An effort backed by the Trump administration to speed up slaughter lines of pigs is facing legal challenges from food workers' unions that argue the new rules will put laborers in danger.

Food policy expert Corby Kummer joined Boston Public Radio Thursday to discuss the new rule, and the workers' safety complaint.

"This makes my blood boil. Already the line speeds, the industrial processing allowed in big meat slaughterhouses is hugely dangerous to workers," said Kummer. "They get mad cow brain disease if they're working on the line slicing open brains of pigs and beef, and they do, and they have progressive neurological diseases, and meat companies just through them out the door and say, 'We don't owe you any disability.'"

The suit challenges the Department of Agriculture's move to eliminate maximum speed guidelines that the agency estimated would provide annual savings in the millions of dollars for large plants. Kummer said this rule expressly throws worker safety out the window in favor of industry benefits.
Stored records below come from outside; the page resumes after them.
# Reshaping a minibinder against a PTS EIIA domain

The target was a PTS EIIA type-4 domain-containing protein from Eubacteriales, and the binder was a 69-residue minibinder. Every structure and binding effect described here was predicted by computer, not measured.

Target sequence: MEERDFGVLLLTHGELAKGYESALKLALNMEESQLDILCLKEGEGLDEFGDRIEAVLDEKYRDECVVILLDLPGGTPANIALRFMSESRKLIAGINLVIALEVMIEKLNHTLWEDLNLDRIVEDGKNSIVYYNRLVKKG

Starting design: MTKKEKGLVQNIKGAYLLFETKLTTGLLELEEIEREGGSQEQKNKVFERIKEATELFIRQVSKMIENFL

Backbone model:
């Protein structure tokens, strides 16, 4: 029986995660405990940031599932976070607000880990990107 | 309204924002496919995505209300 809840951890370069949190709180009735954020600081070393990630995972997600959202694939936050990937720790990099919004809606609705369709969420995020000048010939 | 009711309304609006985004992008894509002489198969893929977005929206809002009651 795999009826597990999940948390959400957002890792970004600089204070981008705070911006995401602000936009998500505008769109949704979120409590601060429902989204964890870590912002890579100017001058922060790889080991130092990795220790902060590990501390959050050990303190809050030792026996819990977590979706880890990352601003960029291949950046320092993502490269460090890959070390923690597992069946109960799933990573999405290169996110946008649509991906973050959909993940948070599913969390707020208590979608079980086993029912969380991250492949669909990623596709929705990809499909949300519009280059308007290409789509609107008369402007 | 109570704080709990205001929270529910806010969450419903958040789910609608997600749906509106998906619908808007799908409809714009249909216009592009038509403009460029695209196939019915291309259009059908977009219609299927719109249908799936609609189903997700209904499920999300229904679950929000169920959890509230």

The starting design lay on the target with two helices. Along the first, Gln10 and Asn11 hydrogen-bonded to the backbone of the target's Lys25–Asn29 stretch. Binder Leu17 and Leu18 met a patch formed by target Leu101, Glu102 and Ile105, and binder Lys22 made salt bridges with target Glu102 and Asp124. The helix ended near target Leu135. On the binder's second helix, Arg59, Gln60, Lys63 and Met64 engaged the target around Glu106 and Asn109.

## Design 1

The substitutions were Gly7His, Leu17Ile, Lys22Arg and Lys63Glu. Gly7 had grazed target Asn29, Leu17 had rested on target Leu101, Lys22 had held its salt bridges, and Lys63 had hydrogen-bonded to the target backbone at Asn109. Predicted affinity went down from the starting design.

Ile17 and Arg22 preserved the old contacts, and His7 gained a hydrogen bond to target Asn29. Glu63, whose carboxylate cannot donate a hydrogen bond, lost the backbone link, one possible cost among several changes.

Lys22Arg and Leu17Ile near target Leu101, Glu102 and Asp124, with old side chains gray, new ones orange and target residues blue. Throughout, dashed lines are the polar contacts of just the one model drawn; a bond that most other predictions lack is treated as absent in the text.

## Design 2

"These new laws, friendly to industry increasing line speed, the USDA said, 'We don't care about overload, burnout, physical toll and repetitive stress injury, we're not even going to weigh that in our final rules, we're going to leave that for OSHA,'" he said. "What they're doing is destroying the health of the workers and even saying flat out, 'We don't care, we're going to leave it to OSHA to come in and try and mop up the mess.'"

Corby Kummer is executive director of the Food and Society policy program at the Aspen Institute, a senior editor at The Atlantic, and a senior lecturer at the Tufts Friedman School of Nutrtition Science and Policy.